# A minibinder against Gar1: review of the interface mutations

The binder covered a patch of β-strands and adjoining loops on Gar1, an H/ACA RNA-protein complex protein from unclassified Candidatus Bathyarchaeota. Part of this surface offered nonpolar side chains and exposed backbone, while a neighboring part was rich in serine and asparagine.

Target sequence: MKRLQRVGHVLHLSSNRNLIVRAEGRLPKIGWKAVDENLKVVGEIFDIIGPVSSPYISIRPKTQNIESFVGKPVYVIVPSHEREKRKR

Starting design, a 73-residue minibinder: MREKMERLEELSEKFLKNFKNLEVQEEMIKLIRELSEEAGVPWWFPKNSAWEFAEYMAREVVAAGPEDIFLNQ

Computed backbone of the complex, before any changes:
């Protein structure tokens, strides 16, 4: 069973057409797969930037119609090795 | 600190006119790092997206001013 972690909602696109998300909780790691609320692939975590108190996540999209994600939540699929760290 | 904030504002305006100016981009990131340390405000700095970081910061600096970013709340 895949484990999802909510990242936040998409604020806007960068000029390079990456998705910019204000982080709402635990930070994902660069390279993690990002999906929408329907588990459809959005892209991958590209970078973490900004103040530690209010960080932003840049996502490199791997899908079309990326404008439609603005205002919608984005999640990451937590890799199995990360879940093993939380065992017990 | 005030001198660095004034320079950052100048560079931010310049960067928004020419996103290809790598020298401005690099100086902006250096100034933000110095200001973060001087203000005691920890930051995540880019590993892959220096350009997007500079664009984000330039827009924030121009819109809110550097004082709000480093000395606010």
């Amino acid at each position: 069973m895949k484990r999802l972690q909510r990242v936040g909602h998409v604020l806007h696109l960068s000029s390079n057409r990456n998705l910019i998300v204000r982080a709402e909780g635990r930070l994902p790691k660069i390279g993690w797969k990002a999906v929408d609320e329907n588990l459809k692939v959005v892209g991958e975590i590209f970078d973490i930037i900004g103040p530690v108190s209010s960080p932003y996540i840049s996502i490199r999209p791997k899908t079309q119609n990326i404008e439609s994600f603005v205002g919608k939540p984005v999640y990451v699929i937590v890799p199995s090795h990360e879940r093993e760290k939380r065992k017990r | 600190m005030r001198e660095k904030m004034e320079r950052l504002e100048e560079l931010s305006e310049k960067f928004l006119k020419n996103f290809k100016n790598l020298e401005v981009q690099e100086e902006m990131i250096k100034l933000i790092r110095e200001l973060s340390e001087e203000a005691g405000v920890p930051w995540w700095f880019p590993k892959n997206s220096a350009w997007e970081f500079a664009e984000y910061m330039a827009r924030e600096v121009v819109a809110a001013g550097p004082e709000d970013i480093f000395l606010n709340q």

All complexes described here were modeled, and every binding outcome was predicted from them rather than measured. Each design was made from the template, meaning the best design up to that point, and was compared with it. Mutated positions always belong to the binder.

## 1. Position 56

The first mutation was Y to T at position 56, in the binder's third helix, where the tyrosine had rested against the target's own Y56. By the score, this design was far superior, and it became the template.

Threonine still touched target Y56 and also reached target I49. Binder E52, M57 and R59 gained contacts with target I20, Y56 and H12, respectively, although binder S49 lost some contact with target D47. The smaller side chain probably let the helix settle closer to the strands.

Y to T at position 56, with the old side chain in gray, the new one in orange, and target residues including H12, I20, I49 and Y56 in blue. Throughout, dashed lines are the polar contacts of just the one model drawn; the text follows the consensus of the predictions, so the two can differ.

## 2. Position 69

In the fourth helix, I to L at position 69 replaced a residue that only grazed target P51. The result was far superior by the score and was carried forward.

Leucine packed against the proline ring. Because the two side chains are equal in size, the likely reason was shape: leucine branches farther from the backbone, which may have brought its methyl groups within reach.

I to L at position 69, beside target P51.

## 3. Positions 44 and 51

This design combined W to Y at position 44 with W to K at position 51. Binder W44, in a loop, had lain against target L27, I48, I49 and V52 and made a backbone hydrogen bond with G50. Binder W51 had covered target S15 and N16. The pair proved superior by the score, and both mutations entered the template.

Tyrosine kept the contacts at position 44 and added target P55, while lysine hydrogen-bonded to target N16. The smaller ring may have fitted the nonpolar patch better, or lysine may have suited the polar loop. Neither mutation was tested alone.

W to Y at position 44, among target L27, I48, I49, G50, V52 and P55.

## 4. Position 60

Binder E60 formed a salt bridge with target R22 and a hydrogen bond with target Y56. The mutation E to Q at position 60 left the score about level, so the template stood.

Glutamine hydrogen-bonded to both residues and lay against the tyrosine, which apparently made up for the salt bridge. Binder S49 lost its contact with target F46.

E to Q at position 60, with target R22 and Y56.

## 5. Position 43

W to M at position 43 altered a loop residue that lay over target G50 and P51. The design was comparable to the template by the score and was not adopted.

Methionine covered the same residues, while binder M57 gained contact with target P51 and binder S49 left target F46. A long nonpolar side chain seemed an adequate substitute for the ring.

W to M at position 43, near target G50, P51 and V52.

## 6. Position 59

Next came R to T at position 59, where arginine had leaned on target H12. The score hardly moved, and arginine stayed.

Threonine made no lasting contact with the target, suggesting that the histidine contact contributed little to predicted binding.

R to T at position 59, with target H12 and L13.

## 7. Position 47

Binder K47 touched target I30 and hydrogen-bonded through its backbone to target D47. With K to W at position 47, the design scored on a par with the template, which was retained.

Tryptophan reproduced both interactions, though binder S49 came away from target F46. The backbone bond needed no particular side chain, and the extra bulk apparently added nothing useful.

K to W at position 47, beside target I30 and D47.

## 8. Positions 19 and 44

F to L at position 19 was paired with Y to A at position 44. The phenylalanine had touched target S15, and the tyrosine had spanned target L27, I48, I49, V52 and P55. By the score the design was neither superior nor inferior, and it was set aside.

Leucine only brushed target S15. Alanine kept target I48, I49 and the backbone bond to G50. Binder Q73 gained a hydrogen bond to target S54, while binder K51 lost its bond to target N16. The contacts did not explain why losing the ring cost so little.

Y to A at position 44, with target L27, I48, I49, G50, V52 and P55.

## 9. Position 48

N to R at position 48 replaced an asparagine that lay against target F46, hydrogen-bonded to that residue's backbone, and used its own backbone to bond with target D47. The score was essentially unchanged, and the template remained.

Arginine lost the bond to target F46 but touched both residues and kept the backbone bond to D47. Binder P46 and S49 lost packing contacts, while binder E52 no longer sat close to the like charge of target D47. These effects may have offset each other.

---*---

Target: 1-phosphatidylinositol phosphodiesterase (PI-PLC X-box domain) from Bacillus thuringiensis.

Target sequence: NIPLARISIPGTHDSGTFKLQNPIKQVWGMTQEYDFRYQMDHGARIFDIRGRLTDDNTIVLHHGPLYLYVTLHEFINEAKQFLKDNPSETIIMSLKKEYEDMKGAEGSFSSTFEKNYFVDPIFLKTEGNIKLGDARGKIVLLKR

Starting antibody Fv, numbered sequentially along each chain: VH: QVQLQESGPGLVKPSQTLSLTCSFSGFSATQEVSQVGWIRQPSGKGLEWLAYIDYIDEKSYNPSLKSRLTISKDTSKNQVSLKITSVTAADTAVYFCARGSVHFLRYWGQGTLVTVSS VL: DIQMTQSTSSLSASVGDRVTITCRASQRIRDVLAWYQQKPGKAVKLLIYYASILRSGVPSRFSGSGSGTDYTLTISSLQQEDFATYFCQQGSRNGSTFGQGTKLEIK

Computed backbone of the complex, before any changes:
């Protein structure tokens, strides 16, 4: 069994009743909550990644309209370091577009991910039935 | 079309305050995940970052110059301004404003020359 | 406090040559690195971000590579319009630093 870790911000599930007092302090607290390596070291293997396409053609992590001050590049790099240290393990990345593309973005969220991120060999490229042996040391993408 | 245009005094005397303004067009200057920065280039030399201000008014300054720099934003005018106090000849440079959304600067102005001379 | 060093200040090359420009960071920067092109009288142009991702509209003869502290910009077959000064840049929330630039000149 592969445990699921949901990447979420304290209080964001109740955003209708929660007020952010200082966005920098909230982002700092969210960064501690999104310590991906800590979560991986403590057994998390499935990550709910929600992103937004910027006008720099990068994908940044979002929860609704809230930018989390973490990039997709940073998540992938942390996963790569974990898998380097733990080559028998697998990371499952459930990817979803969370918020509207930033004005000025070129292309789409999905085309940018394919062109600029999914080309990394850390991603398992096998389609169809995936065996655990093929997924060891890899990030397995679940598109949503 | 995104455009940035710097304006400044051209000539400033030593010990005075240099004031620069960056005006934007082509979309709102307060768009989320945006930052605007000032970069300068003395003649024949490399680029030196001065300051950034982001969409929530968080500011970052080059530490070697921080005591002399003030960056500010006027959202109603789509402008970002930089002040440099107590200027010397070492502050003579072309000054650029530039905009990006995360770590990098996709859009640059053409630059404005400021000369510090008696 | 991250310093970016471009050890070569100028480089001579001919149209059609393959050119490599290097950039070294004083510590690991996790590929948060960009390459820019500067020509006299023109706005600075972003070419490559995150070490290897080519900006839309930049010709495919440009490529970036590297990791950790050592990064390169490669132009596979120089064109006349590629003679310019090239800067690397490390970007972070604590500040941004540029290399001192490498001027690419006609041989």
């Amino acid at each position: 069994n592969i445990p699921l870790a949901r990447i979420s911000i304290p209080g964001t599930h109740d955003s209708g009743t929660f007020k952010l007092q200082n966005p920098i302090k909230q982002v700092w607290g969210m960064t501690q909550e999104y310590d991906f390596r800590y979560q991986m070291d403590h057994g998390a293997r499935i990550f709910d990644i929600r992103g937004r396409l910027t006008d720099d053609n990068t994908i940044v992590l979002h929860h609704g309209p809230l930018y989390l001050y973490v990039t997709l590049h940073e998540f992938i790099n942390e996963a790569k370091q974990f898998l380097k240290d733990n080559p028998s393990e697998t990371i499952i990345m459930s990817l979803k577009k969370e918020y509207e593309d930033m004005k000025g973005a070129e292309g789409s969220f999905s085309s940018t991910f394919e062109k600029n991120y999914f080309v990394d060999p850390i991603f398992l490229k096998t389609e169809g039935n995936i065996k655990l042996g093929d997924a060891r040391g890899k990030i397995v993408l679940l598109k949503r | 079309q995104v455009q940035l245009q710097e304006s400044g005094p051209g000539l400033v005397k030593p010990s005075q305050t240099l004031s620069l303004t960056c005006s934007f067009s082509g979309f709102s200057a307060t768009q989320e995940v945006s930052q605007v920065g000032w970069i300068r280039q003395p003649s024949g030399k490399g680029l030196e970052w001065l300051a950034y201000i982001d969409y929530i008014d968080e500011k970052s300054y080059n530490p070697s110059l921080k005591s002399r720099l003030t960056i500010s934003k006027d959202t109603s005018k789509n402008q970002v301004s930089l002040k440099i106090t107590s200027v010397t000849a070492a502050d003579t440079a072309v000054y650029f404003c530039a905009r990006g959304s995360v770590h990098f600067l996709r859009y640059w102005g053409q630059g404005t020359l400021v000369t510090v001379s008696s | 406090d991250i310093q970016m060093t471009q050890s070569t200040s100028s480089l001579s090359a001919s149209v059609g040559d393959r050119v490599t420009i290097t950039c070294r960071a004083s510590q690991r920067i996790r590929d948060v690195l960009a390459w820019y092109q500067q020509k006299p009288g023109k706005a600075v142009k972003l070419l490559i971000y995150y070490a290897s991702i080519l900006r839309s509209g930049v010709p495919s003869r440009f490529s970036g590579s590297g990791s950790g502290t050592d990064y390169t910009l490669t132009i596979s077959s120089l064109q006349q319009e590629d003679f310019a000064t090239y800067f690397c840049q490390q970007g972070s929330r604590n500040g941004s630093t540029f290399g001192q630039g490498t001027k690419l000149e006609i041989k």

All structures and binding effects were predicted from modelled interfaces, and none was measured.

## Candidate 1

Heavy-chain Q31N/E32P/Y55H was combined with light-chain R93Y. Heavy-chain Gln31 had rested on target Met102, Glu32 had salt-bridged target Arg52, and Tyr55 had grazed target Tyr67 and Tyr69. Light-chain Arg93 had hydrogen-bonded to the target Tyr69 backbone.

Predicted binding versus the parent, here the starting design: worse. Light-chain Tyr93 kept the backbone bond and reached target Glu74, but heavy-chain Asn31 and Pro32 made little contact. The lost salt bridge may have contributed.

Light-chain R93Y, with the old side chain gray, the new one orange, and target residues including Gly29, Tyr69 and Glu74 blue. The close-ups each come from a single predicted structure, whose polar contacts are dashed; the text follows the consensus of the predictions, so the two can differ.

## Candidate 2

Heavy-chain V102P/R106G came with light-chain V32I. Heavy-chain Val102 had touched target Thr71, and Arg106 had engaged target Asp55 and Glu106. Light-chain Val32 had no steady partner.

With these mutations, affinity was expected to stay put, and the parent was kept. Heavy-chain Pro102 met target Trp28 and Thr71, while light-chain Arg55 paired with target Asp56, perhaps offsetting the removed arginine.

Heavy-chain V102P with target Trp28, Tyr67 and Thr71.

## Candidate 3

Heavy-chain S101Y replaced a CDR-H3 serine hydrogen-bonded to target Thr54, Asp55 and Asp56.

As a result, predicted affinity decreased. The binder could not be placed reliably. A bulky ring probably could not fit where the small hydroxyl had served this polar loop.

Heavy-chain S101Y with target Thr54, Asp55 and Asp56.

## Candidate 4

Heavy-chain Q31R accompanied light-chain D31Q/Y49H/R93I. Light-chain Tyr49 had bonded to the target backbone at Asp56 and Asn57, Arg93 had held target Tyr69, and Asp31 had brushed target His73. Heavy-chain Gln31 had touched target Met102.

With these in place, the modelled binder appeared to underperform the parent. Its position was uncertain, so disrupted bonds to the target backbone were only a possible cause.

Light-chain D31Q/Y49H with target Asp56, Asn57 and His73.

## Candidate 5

---*---

Filter on the word "that": copy each matching line from the entries above.

All complexes described here were modeled, and every binding outcome was predicted from them rather than measured. Each design was made from the template, meaning the best design up to that point, and was compared with it. Mutated positions always belong to the binder.
In the fourth helix, I to L at position 69 replaced a residue that only grazed target P51. The result was far superior by the score and was carried forward.
W to M at position 43 altered a loop residue that lay over target G50 and P51. The design was comparable to the template by the score and was not adopted.
Threonine made no lasting contact with the target, suggesting that the histidine contact contributed little to predicted binding.
N to R at position 48 replaced an asparagine that lay against target F46, hydrogen-bonded to that residue's backbone, and used its own backbone to bond with target D47. The score was essentially unchanged, and the template remained.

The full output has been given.